[Dataset items]
****

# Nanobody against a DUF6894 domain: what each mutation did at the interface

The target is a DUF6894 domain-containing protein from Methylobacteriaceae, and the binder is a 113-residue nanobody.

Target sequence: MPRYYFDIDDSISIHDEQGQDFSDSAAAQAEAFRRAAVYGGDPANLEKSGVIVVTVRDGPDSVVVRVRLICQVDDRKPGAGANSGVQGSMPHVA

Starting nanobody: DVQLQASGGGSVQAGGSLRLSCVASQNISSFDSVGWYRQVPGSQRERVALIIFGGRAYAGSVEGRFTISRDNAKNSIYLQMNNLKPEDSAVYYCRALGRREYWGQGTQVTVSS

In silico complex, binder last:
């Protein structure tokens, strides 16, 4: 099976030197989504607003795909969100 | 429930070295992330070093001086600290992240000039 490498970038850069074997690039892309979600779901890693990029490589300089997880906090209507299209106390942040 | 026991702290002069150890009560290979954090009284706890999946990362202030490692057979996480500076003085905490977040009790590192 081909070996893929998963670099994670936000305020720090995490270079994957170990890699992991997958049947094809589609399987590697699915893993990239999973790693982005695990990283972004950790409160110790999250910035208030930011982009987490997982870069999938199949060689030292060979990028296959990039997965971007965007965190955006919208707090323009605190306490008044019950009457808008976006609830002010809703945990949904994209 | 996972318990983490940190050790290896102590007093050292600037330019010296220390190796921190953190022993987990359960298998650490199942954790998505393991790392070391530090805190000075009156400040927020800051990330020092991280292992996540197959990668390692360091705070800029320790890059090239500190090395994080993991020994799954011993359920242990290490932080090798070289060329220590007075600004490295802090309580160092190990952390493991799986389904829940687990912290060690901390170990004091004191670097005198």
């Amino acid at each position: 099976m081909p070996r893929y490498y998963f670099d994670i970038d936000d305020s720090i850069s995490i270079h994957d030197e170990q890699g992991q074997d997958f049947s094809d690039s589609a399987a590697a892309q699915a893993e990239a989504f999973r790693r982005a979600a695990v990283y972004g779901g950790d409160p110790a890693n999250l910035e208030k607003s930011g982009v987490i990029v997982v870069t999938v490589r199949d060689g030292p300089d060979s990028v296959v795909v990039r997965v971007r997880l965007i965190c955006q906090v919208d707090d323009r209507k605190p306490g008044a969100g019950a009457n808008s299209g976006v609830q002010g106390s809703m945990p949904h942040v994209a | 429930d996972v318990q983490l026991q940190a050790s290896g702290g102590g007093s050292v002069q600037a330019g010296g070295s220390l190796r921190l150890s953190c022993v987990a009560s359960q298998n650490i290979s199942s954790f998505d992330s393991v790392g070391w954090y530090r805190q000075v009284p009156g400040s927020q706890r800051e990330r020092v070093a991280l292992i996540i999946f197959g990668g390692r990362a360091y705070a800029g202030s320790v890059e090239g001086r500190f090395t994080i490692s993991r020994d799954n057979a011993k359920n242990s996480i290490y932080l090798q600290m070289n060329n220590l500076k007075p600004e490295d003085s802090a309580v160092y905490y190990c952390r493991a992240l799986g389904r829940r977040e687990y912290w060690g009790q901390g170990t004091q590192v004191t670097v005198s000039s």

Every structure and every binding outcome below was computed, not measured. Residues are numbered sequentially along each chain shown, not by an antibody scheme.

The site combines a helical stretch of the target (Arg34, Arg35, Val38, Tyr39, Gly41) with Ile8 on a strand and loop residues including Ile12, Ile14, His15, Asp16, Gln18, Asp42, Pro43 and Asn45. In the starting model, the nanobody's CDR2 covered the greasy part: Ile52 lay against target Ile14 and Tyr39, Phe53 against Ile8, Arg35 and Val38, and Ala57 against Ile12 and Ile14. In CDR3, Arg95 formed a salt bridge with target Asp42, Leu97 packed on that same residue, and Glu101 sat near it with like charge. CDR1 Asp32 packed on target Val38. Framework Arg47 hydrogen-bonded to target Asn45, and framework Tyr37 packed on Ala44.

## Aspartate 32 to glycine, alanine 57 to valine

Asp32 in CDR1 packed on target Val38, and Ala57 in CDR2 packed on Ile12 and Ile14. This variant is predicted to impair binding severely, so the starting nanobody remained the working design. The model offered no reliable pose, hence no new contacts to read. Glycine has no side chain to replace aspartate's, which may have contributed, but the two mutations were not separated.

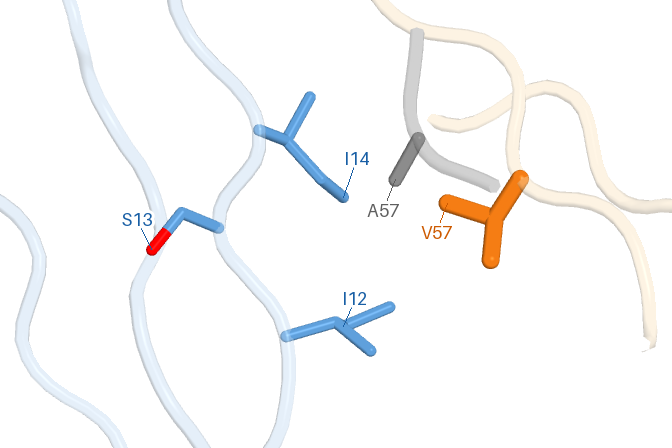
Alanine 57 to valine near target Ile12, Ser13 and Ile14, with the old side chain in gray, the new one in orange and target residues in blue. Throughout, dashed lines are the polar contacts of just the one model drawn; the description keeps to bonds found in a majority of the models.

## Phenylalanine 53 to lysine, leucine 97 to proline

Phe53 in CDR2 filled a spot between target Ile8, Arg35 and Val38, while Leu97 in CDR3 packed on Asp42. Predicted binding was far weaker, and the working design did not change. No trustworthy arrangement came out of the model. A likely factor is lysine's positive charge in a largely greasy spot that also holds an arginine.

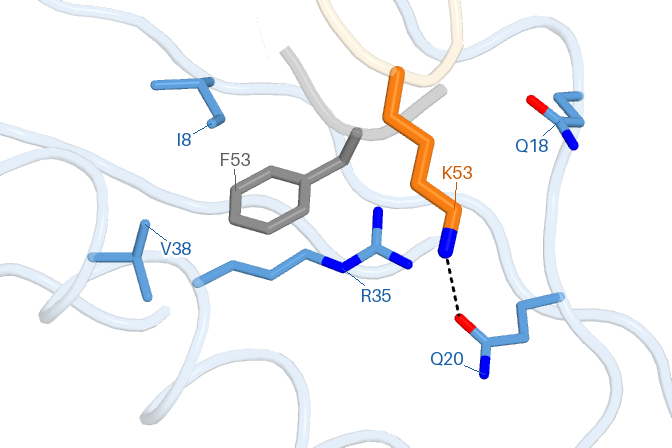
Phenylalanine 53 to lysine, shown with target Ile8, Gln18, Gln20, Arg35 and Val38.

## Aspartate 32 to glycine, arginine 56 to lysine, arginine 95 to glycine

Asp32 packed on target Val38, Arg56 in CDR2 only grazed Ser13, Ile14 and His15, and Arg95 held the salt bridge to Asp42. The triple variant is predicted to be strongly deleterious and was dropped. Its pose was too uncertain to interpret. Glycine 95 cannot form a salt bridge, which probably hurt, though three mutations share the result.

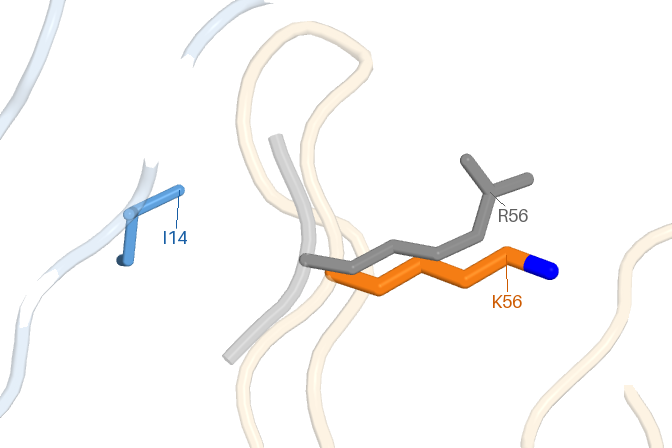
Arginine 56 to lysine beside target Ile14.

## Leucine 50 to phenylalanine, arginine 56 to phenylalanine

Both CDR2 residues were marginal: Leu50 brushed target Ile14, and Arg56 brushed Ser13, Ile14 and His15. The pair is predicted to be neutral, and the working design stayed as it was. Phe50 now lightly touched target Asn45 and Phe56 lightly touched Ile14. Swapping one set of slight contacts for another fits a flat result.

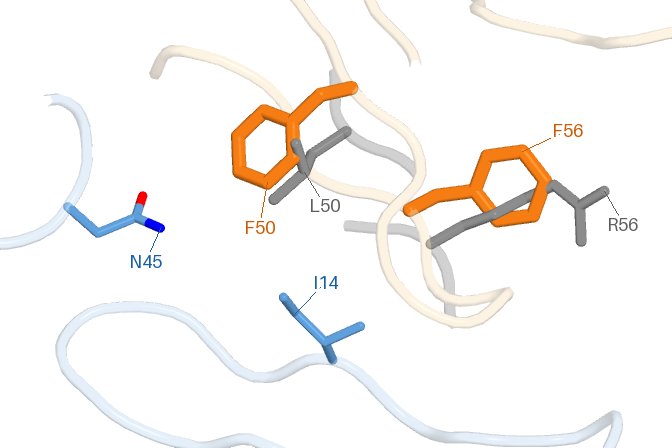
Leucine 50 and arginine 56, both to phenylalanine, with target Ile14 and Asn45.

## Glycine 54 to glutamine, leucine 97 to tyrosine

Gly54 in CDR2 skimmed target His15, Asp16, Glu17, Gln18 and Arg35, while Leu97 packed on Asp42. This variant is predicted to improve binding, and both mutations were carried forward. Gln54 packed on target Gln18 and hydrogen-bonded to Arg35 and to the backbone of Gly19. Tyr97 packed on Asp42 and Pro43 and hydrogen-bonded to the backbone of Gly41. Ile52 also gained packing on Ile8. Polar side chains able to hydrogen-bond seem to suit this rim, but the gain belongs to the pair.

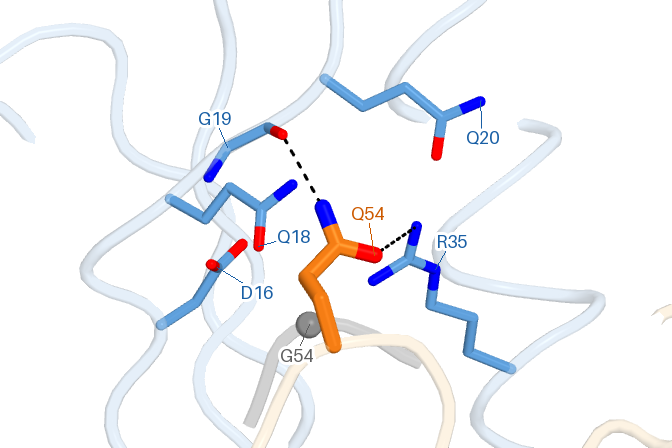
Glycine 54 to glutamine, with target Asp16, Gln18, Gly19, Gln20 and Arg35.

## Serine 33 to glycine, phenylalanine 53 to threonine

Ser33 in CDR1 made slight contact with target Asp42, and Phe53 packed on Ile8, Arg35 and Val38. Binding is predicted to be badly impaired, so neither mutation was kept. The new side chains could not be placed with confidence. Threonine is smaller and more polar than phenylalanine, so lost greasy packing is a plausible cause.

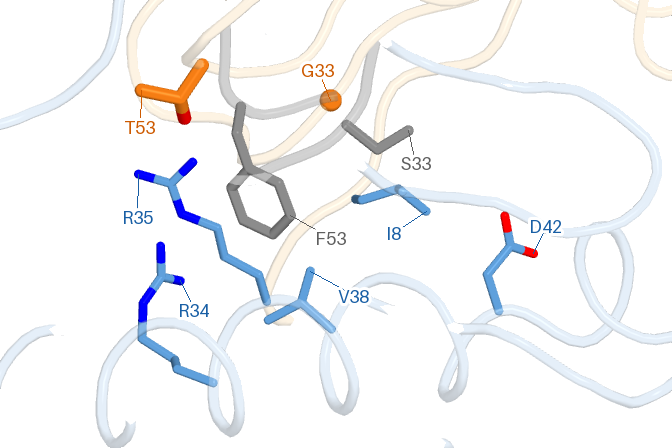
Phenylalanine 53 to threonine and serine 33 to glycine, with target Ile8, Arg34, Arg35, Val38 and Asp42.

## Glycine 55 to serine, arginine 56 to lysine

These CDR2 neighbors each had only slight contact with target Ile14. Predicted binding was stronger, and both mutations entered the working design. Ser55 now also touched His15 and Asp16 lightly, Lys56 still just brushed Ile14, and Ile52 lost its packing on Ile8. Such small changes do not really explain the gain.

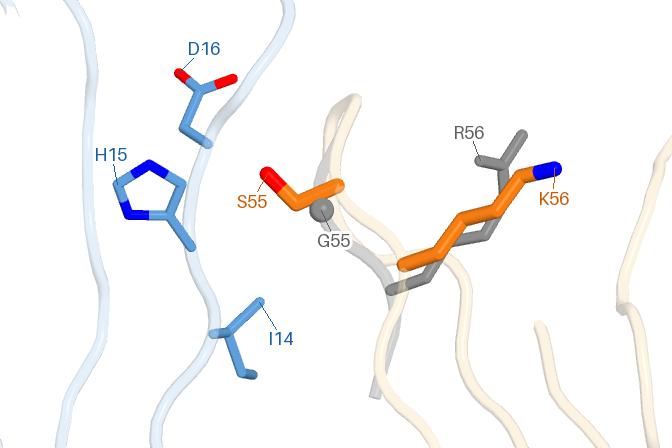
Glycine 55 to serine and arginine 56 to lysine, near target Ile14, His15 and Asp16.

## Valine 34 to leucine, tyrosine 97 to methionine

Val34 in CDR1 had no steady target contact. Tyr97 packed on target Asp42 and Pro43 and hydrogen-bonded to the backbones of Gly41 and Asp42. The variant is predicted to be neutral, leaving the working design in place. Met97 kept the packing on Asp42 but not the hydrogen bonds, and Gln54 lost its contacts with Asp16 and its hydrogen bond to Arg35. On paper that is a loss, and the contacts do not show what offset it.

****

- Task details
Reproduce the data above in full, exactly, with the images removed.

- Output of the exercise
# Nanobody against a DUF6894 domain: what each mutation did at the interface

The target is a DUF6894 domain-containing protein from Methylobacteriaceae, and the binder is a 113-residue nanobody.

Target sequence: MPRYYFDIDDSISIHDEQGQDFSDSAAAQAEAFRRAAVYGGDPANLEKSGVIVVTVRDGPDSVVVRVRLICQVDDRKPGAGANSGVQGSMPHVA

Starting nanobody: DVQLQASGGGSVQAGGSLRLSCVASQNISSFDSVGWYRQVPGSQRERVALIIFGGRAYAGSVEGRFTISRDNAKNSIYLQMNNLKPEDSAVYYCRALGRREYWGQGTQVTVSS

In silico complex, binder last:
């Protein structure tokens, strides 16, 4: 099976030197989504607003795909969100 | 429930070295992330070093001086600290992240000039 490498970038850069074997690039892309979600779901890693990029490589300089997880906090209507299209106390942040 | 026991702290002069150890009560290979954090009284706890999946990362202030490692057979996480500076003085905490977040009790590192 081909070996893929998963670099994670936000305020720090995490270079994957170990890699992991997958049947094809589609399987590697699915893993990239999973790693982005695990990283972004950790409160110790999250910035208030930011982009987490997982870069999938199949060689030292060979990028296959990039997965971007965007965190955006919208707090323009605190306490008044019950009457808008976006609830002010809703945990949904994209 | 996972318990983490940190050790290896102590007093050292600037330019010296220390190796921190953190022993987990359960298998650490199942954790998505393991790392070391530090805190000075009156400040927020800051990330020092991280292992996540197959990668390692360091705070800029320790890059090239500190090395994080993991020994799954011993359920242990290490932080090798070289060329220590007075600004490295802090309580160092190990952390493991799986389904829940687990912290060690901390170990004091004191670097005198």
């Amino acid at each position: 099976m081909p070996r893929y490498y998963f670099d994670i970038d936000d305020s720090i850069s995490i270079h994957d030197e170990q890699g992991q074997d997958f049947s094809d690039s589609a399987a590697a892309q699915a893993e990239a989504f999973r790693r982005a979600a695990v990283y972004g779901g950790d409160p110790a890693n999250l910035e208030k607003s930011g982009v987490i990029v997982v870069t999938v490589r199949d060689g030292p300089d060979s990028v296959v795909v990039r997965v971007r997880l965007i965190c955006q906090v919208d707090d323009r209507k605190p306490g008044a969100g019950a009457n808008s299209g976006v609830q002010g106390s809703m945990p949904h942040v994209a | 429930d996972v318990q983490l026991q940190a050790s290896g702290g102590g007093s050292v002069q600037a330019g010296g070295s220390l190796r921190l150890s953190c022993v987990a009560s359960q298998n650490i290979s199942s954790f998505d992330s393991v790392g070391w954090y530090r805190q000075v009284p009156g400040s927020q706890r800051e990330r020092v070093a991280l292992i996540i999946f197959g990668g390692r990362a360091y705070a800029g202030s320790v890059e090239g001086r500190f090395t994080i490692s993991r020994d799954n057979a011993k359920n242990s996480i290490y932080l090798q600290m070289n060329n220590l500076k007075p600004e490295d003085s802090a309580v160092y905490y190990c952390r493991a992240l799986g389904r829940r977040e687990y912290w060690g009790q901390g170990t004091q590192v004191t670097v005198s000039s």

Every structure and every binding outcome below was computed, not measured. Residues are numbered sequentially along each chain shown, not by an antibody scheme.

The site combines a helical stretch of the target (Arg34, Arg35, Val38, Tyr39, Gly41) with Ile8 on a strand and loop residues including Ile12, Ile14, His15, Asp16, Gln18, Asp42, Pro43 and Asn45. In the starting model, the nanobody's CDR2 covered the greasy part: Ile52 lay against target Ile14 and Tyr39, Phe53 against Ile8, Arg35 and Val38, and Ala57 against Ile12 and Ile14. In CDR3, Arg95 formed a salt bridge with target Asp42, Leu97 packed on that same residue, and Glu101 sat near it with like charge. CDR1 Asp32 packed on target Val38. Framework Arg47 hydrogen-bonded to target Asn45, and framework Tyr37 packed on Ala44.

## Aspartate 32 to glycine, alanine 57 to valine

Asp32 in CDR1 packed on target Val38, and Ala57 in CDR2 packed on Ile12 and Ile14. This variant is predicted to impair binding severely, so the starting nanobody remained the working design. The model offered no reliable pose, hence no new contacts to read. Glycine has no side chain to replace aspartate's, which may have contributed, but the two mutations were not separated.

Alanine 57 to valine near target Ile12, Ser13 and Ile14, with the old side chain in gray, the new one in orange and target residues in blue. Throughout, dashed lines are the polar contacts of just the one model drawn; the description keeps to bonds found in a majority of the models.

## Phenylalanine 53 to lysine, leucine 97 to proline

Phe53 in CDR2 filled a spot between target Ile8, Arg35 and Val38, while Leu97 in CDR3 packed on Asp42. Predicted binding was far weaker, and the working design did not change. No trustworthy arrangement came out of the model. A likely factor is lysine's positive charge in a largely greasy spot that also holds an arginine.

Phenylalanine 53 to lysine, shown with target Ile8, Gln18, Gln20, Arg35 and Val38.

## Aspartate 32 to glycine, arginine 56 to lysine, arginine 95 to glycine

Asp32 packed on target Val38, Arg56 in CDR2 only grazed Ser13, Ile14 and His15, and Arg95 held the salt bridge to Asp42. The triple variant is predicted to be strongly deleterious and was dropped. Its pose was too uncertain to interpret. Glycine 95 cannot form a salt bridge, which probably hurt, though three mutations share the result.

Arginine 56 to lysine beside target Ile14.

## Leucine 50 to phenylalanine, arginine 56 to phenylalanine

Both CDR2 residues were marginal: Leu50 brushed target Ile14, and Arg56 brushed Ser13, Ile14 and His15. The pair is predicted to be neutral, and the working design stayed as it was. Phe50 now lightly touched target Asn45 and Phe56 lightly touched Ile14. Swapping one set of slight contacts for another fits a flat result.

Leucine 50 and arginine 56, both to phenylalanine, with target Ile14 and Asn45.

## Glycine 54 to glutamine, leucine 97 to tyrosine

Gly54 in CDR2 skimmed target His15, Asp16, Glu17, Gln18 and Arg35, while Leu97 packed on Asp42. This variant is predicted to improve binding, and both mutations were carried forward. Gln54 packed on target Gln18 and hydrogen-bonded to Arg35 and to the backbone of Gly19. Tyr97 packed on Asp42 and Pro43 and hydrogen-bonded to the backbone of Gly41. Ile52 also gained packing on Ile8. Polar side chains able to hydrogen-bond seem to suit this rim, but the gain belongs to the pair.

Glycine 54 to glutamine, with target Asp16, Gln18, Gly19, Gln20 and Arg35.

## Serine 33 to glycine, phenylalanine 53 to threonine

Ser33 in CDR1 made slight contact with target Asp42, and Phe53 packed on Ile8, Arg35 and Val38. Binding is predicted to be badly impaired, so neither mutation was kept. The new side chains could not be placed with confidence. Threonine is smaller and more polar than phenylalanine, so lost greasy packing is a plausible cause.

Phenylalanine 53 to threonine and serine 33 to glycine, with target Ile8, Arg34, Arg35, Val38 and Asp42.

## Glycine 55 to serine, arginine 56 to lysine

These CDR2 neighbors each had only slight contact with target Ile14. Predicted binding was stronger, and both mutations entered the working design. Ser55 now also touched His15 and Asp16 lightly, Lys56 still just brushed Ile14, and Ile52 lost its packing on Ile8. Such small changes do not really explain the gain.

Glycine 55 to serine and arginine 56 to lysine, near target Ile14, His15 and Asp16.

## Valine 34 to leucine, tyrosine 97 to methionine

Val34 in CDR1 had no steady target contact. Tyr97 packed on target Asp42 and Pro43 and hydrogen-bonded to the backbones of Gly41 and Asp42. The variant is predicted to be neutral, leaving the working design in place. Met97 kept the packing on Asp42 but not the hydrogen bonds, and Gln54 lost its contacts with Asp16 and its hydrogen bond to Arg35. On paper that is a loss, and the contacts do not show what offset it.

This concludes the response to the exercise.